§ What is required:
What you return should be only the lines in the entries below between the one holding "W98M laid onto" and the one holding "## CDR1 and", ends included, with every picture left out.

(Data entries)
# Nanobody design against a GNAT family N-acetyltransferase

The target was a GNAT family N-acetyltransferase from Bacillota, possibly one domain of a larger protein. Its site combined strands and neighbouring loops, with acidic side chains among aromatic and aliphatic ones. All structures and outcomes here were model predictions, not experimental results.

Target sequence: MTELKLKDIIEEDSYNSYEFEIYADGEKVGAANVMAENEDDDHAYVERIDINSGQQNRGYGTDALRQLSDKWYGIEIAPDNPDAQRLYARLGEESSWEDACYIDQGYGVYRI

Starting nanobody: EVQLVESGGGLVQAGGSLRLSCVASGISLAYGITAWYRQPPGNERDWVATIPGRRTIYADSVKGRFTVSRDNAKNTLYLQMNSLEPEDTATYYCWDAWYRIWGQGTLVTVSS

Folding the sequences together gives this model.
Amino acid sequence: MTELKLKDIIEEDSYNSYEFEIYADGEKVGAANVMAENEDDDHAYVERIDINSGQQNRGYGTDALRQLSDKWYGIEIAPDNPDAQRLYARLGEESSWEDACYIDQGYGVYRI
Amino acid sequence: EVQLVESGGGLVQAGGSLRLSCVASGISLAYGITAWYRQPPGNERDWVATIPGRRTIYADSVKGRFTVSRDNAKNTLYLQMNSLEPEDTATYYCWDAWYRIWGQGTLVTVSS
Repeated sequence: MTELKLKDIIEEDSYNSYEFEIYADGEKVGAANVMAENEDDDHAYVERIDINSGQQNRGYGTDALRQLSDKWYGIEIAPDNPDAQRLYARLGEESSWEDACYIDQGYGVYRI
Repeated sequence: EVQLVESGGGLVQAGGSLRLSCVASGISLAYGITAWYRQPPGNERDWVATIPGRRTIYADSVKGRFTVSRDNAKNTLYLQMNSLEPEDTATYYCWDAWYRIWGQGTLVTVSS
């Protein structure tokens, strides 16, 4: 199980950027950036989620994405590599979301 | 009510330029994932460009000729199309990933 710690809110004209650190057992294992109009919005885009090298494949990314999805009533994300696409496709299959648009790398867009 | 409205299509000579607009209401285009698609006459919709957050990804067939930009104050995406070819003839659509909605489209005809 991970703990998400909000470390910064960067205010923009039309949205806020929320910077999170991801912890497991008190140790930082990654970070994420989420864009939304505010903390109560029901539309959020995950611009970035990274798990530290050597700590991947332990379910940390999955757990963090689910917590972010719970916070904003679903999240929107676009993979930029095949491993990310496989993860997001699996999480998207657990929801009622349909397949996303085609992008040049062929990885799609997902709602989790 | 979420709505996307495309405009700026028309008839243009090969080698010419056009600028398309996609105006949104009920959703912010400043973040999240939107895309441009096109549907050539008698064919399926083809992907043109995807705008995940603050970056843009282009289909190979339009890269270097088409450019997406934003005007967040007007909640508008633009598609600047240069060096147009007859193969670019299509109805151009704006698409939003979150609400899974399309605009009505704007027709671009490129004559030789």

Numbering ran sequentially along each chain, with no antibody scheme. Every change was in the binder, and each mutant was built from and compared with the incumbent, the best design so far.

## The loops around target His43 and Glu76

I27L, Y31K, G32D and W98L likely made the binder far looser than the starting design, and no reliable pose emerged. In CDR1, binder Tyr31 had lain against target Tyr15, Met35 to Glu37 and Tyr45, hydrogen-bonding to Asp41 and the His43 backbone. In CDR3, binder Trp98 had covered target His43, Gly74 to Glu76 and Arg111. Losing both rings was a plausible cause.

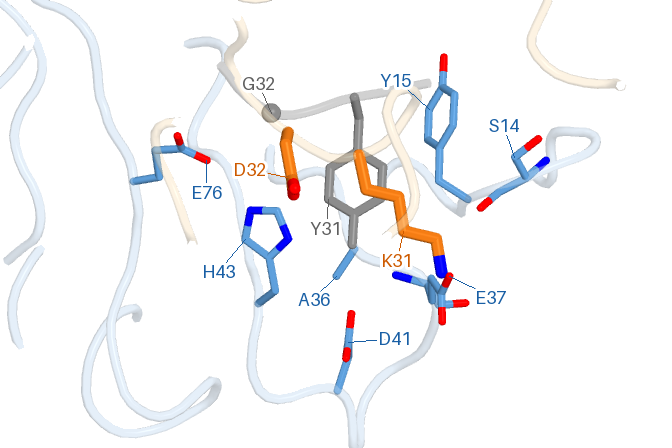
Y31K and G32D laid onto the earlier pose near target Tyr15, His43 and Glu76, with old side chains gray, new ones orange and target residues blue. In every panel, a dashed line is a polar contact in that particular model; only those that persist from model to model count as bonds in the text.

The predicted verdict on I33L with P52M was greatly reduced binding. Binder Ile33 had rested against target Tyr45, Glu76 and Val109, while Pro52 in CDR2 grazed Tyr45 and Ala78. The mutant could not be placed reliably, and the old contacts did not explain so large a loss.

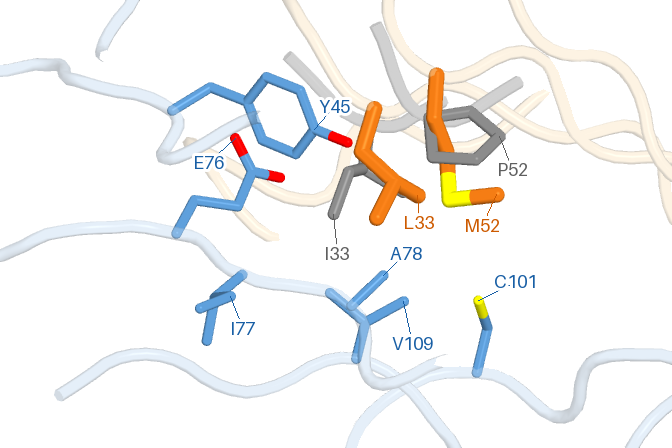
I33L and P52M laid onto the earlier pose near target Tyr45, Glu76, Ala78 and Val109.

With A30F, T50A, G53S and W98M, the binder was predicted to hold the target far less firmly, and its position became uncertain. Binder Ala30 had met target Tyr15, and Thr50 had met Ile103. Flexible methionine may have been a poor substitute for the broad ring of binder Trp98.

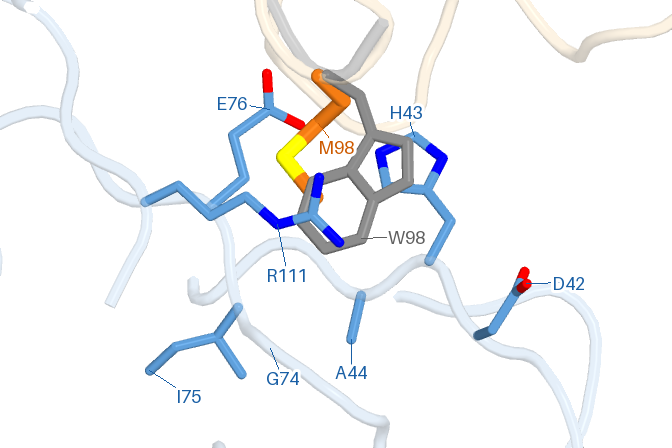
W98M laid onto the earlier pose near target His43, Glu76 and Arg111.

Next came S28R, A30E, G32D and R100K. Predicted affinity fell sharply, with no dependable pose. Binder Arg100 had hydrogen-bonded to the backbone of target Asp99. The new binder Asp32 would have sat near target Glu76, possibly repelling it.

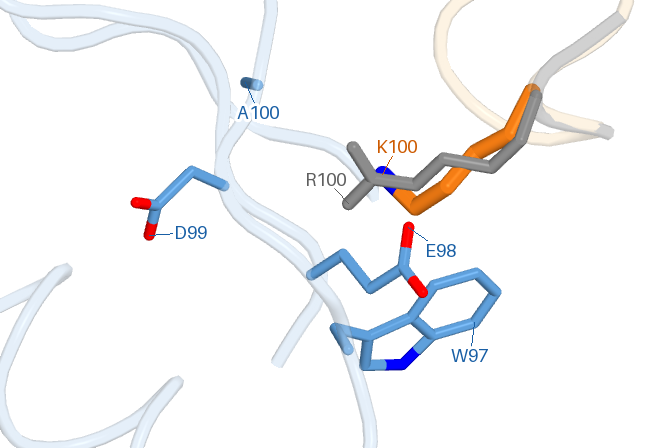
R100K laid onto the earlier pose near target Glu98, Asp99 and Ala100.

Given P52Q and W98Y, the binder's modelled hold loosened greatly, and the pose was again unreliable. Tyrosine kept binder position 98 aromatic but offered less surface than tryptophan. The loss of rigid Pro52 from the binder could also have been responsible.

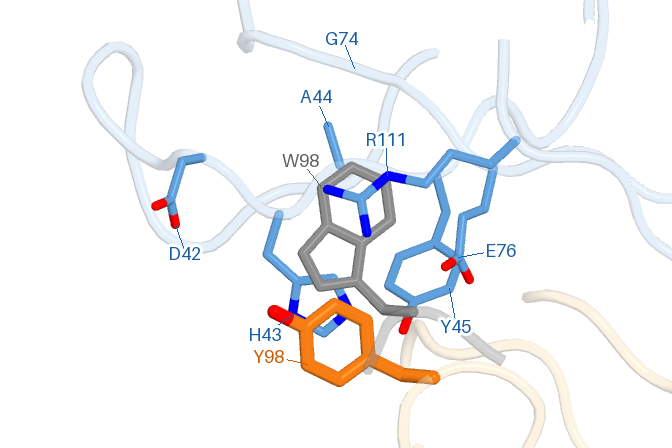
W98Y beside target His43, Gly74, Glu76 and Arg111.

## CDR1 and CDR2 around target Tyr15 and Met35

--

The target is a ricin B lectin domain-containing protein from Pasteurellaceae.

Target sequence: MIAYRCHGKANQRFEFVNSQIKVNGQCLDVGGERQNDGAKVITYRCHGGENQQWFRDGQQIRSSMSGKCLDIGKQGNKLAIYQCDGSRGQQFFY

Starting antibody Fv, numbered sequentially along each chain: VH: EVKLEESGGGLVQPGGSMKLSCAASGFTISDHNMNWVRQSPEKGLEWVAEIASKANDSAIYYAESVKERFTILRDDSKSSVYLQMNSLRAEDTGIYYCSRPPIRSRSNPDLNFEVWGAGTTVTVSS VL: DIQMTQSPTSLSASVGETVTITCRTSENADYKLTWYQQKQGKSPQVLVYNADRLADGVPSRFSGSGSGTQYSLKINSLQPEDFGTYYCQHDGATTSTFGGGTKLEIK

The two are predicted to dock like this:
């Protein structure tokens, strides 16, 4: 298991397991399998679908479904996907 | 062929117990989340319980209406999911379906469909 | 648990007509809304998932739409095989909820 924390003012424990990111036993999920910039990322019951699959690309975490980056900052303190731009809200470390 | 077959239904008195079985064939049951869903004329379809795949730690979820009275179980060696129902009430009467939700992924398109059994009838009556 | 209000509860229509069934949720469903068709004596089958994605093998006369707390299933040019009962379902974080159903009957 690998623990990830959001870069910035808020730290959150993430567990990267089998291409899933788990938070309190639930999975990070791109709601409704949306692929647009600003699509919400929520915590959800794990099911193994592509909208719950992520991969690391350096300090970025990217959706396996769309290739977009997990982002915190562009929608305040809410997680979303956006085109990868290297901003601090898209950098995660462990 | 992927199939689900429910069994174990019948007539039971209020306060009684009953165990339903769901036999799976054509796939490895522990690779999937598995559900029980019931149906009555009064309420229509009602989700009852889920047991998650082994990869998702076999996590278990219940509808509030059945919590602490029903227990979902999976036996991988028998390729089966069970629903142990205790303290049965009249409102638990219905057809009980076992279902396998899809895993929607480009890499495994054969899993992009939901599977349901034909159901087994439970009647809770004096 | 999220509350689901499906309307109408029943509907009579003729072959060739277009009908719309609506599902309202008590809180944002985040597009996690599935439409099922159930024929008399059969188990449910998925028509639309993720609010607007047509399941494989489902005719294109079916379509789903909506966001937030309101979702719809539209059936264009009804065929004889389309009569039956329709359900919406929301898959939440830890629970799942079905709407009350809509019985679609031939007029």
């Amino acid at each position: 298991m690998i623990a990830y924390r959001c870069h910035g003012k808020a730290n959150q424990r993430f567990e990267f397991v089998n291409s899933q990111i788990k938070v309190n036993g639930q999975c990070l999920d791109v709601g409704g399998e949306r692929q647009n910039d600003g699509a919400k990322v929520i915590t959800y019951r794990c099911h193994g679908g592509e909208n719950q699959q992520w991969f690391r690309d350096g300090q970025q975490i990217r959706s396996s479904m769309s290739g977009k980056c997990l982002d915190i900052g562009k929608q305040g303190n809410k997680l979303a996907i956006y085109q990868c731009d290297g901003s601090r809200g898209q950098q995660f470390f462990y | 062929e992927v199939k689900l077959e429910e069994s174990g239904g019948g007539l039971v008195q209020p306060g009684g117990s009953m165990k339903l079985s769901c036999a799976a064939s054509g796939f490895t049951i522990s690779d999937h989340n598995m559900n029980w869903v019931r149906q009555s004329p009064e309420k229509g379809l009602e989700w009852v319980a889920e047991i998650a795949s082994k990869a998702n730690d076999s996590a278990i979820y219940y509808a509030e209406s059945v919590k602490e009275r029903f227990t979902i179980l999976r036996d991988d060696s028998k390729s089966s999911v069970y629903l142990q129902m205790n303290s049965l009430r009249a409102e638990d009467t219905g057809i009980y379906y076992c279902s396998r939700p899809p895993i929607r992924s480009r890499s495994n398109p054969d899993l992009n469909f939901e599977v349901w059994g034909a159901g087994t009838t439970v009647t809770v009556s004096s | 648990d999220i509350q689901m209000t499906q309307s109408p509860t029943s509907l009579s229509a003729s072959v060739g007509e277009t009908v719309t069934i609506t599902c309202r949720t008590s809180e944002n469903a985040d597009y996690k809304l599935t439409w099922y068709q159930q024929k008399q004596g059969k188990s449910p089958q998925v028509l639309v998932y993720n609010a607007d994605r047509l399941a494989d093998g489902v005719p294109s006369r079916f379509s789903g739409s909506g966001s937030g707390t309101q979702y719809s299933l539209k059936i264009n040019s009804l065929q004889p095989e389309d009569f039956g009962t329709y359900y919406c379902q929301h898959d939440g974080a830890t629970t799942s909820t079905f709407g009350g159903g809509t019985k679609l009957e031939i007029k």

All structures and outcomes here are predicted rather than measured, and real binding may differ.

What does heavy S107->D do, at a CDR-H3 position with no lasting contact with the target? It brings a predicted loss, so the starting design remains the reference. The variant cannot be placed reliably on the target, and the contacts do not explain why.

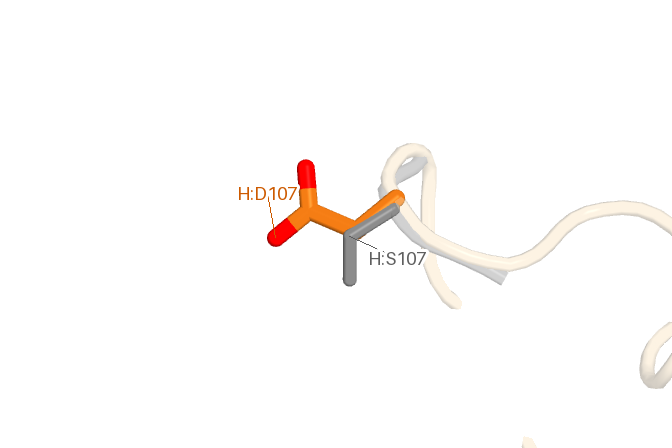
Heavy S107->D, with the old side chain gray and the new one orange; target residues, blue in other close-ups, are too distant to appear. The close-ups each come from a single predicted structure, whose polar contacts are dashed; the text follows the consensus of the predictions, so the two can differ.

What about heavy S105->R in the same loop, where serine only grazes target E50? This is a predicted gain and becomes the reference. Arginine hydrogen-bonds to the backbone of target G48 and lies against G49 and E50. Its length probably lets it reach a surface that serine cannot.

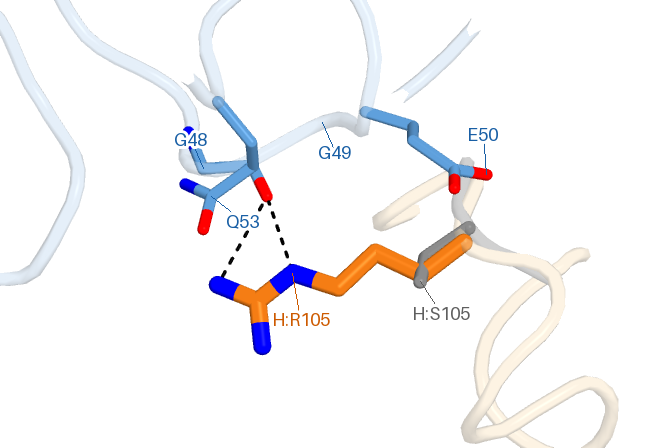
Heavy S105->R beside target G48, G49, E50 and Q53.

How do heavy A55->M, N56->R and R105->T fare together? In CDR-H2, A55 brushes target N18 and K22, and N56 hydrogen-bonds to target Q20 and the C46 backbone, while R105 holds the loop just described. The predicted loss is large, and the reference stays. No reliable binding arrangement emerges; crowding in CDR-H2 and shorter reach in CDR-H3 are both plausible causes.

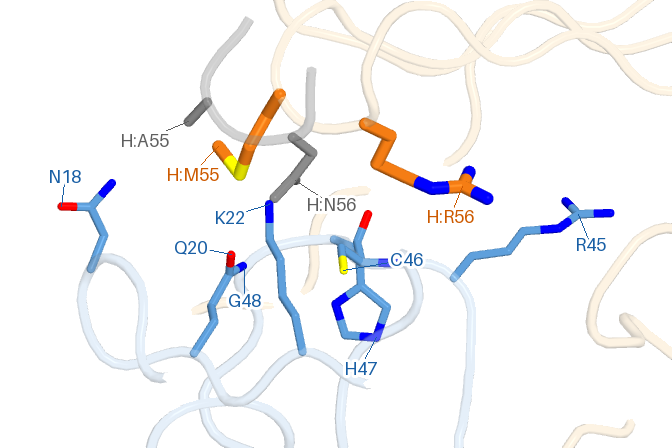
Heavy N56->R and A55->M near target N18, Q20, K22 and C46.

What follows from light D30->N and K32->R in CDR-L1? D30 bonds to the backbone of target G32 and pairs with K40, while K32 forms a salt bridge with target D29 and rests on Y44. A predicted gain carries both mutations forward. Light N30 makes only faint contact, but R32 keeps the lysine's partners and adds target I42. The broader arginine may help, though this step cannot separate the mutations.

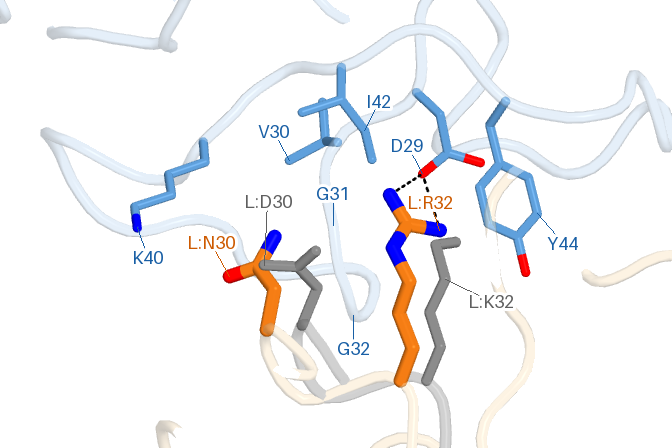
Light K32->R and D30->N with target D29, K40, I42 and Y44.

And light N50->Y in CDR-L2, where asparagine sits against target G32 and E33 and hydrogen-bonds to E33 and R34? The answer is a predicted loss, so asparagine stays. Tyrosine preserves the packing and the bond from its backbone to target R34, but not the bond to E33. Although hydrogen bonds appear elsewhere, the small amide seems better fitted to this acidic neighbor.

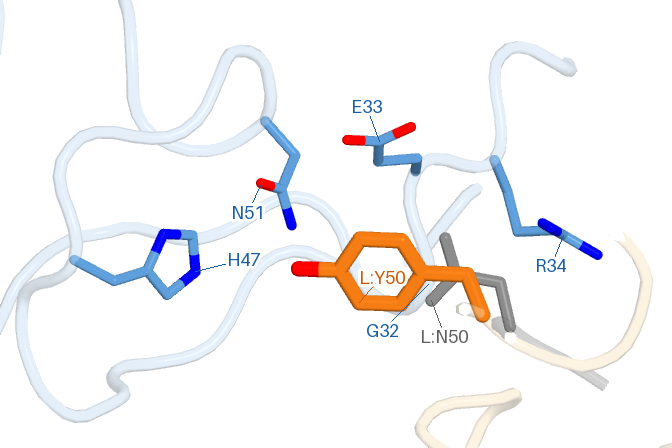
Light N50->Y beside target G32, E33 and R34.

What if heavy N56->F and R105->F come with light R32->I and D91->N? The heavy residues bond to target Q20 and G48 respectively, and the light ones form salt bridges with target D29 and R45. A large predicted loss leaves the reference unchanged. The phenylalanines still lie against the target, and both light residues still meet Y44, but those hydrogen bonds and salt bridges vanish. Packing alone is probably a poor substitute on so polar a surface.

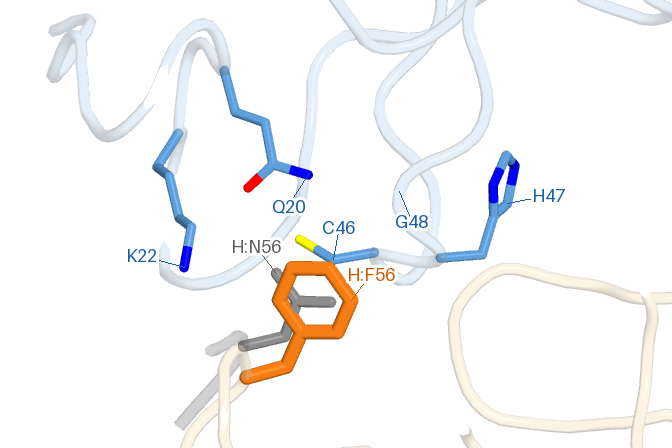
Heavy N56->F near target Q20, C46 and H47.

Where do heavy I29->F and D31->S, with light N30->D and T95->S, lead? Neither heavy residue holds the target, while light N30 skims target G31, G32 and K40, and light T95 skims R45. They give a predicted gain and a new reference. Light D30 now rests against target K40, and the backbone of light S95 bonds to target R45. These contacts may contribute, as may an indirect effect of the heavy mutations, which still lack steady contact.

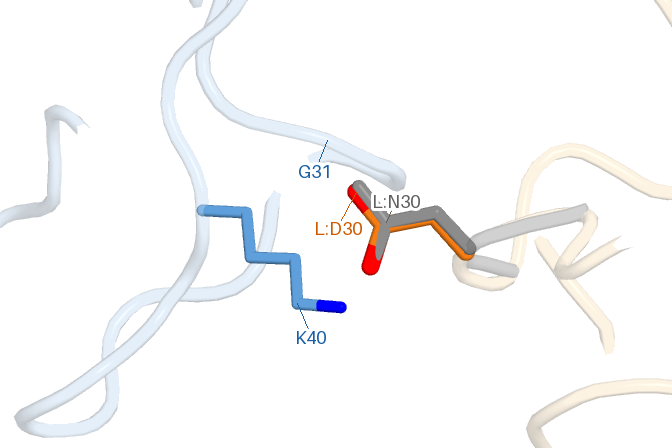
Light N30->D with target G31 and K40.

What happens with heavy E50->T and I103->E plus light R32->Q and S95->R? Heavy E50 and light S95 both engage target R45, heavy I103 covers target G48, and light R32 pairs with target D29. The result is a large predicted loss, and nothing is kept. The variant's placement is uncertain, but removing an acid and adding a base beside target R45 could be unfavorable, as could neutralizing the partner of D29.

§ Exercise result:
W98M laid onto the earlier pose near target His43, Glu76 and Arg111.

Next came S28R, A30E, G32D and R100K. Predicted affinity fell sharply, with no dependable pose. Binder Arg100 had hydrogen-bonded to the backbone of target Asp99. The new binder Asp32 would have sat near target Glu76, possibly repelling it.

R100K laid onto the earlier pose near target Glu98, Asp99 and Ala100.

Given P52Q and W98Y, the binder's modelled hold loosened greatly, and the pose was again unreliable. Tyrosine kept binder position 98 aromatic but offered less surface than tryptophan. The loss of rigid Pro52 from the binder could also have been responsible.

W98Y beside target His43, Gly74, Glu76 and Arg111.

## CDR1 and CDR2 around target Tyr15 and Met35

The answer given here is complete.